09/25/2025
Tahoma has just a bit more snow on her now, than she did when I took these photos last Friday.
Since I took this photo, I've come to a startling conclusion, based on cursory examination of photos taken by me and others of Tahoma just this year, and a historical average going back 20 years using historical imagery available through Google Earth.
That conclusion: Tahoma is rapidly losing glacial ice mass. And permanent snowfields are disappearing en masse.

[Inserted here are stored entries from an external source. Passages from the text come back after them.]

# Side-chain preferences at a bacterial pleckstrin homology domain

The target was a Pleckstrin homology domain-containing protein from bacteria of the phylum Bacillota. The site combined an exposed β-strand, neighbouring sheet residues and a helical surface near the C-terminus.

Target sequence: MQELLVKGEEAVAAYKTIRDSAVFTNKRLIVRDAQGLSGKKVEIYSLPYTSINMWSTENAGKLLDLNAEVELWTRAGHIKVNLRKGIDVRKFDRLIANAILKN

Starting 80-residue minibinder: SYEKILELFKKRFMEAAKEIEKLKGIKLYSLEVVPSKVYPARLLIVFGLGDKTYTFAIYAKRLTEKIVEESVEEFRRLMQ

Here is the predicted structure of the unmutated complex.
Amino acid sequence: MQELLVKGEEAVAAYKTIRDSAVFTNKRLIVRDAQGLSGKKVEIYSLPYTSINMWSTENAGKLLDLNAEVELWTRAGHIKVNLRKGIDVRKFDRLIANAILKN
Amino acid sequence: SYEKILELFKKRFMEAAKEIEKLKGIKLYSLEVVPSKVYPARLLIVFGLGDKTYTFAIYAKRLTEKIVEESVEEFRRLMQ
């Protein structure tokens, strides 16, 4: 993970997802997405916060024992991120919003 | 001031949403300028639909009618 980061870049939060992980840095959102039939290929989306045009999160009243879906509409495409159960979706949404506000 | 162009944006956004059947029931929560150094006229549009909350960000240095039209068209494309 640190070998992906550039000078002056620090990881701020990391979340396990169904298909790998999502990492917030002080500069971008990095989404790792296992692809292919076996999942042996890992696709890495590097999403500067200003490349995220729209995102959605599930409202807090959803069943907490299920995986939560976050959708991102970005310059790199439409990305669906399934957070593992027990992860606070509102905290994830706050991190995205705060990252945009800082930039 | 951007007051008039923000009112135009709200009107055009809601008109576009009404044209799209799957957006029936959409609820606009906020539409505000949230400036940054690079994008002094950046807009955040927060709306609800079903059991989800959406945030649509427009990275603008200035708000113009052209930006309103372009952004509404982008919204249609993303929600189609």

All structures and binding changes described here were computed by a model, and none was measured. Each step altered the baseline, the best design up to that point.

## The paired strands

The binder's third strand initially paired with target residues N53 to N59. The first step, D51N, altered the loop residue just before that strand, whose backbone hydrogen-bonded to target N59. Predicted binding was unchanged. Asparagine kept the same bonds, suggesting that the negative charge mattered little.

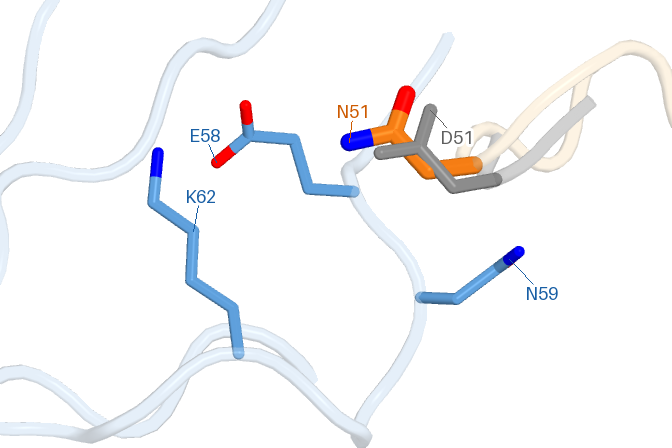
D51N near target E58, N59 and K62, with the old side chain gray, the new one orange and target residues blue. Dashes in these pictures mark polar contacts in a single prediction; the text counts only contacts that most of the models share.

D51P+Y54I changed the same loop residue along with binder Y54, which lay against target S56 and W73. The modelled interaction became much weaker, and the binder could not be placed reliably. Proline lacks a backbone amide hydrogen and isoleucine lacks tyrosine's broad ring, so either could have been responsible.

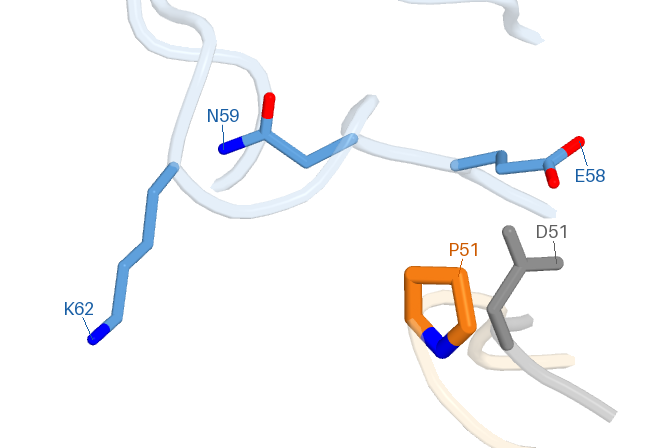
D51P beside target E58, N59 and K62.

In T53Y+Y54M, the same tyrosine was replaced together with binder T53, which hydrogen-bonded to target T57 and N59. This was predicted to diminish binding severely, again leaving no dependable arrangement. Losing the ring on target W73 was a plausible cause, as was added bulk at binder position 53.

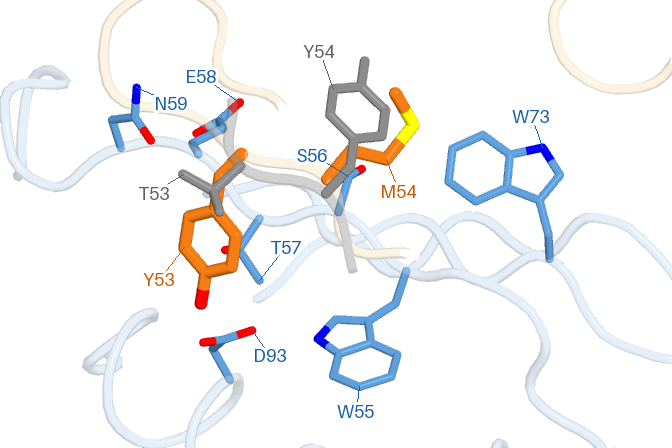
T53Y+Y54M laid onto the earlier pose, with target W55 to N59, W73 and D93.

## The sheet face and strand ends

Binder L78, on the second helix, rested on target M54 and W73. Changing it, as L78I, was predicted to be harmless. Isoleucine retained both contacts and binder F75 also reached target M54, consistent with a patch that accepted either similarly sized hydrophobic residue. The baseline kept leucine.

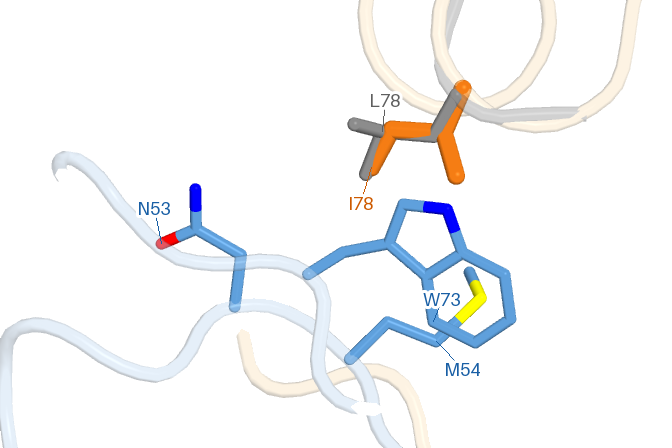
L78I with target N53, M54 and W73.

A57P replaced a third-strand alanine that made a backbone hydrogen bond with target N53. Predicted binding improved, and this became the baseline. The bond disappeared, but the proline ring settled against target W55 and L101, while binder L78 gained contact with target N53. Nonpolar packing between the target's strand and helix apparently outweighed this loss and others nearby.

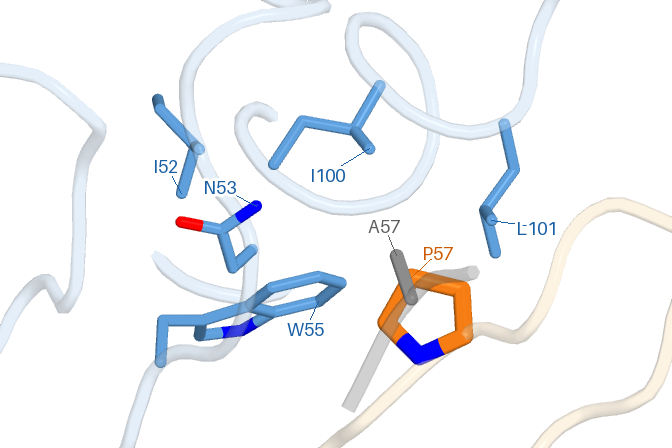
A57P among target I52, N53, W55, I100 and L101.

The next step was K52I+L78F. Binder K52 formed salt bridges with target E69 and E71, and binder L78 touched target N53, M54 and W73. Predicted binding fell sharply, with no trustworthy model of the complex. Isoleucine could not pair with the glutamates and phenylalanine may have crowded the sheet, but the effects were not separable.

On the south side, Nisqually and Wilson glaciers are no longer conjoined ice masses. They are now divided by a rock ridge nearly two hundred feet high in places and over five hundred feet in width. Wilson glacier, based on imagery and photos last year, has shrunk by approximately 22% just this year alone. Nisqually glacier has retreated a few hundred feet. YES. FEET.
Additionally, on the south side, a permanent snowfield named Fuhrer Finger is gone, as is a trio of well-photographed snowfields on upper Wilson glacier headwall. Another permanent snowfield named The Turtle, beneath Kautz Icefall, is almost gone. Van Trump and Pyramid glaciers? Gone entirely.
On the southwest side, Kautz and Success glaciers have seen the most damaging impact of this year's summer. Based on 2024 photos and Google Earth imagery, both Kautz and Success glaciers have lost over 25% of their mass. Kautz glacier's uppermost reaches, now no longer appear in photographs taken from Paradise. A cirque is all that is left.
On the west side, seen here in this photograph, three glaciers have shrunk approximately 15-20%. South Mowich, Edmunds, and North Mowich glaciers have seen extreme damage, and six permanent snowfields on Mowich Face are now gone, including a 60-acre snowfield on upper Mowich Face that has for decades, formed the famous "elk head" silhouette seen in many photos taken from the Puget Sound region. North Mowich glacier has retreated three hundred feet.
Carbon glacier, the most sheltered on the north side, and Flett glacier on the northwest, see little impact due to sun angle shading. Even still, Flett glacier has lost about 10% of its mass. Permanent snowfields on and around Echo Rock saw significant shrinkage this year.
On the east side, the views from Sunrise have similarly been greatly impacted... Winthrop and Emmons glacier, the two glaciers with a conjoined, massive breadth of Tahoma's east and northeast flank, have retreated over three hundred feet in two years and have seen significant shrinkage this year alone. Inter Glacier, on a topographic prominence known as Steamboat Prow (where the climbing route for Camp Schurman resides), nearly disappeared this year. It now gives the appearance of a stagnant glacier, whose size shrunk 22% based on last year's satellite imagery.
Beneath Little Tahoma peak, Frying Pan and Sarvent glaciers have also significantly shrunk.
This look, is definitely not normal. Not by any historical stretch.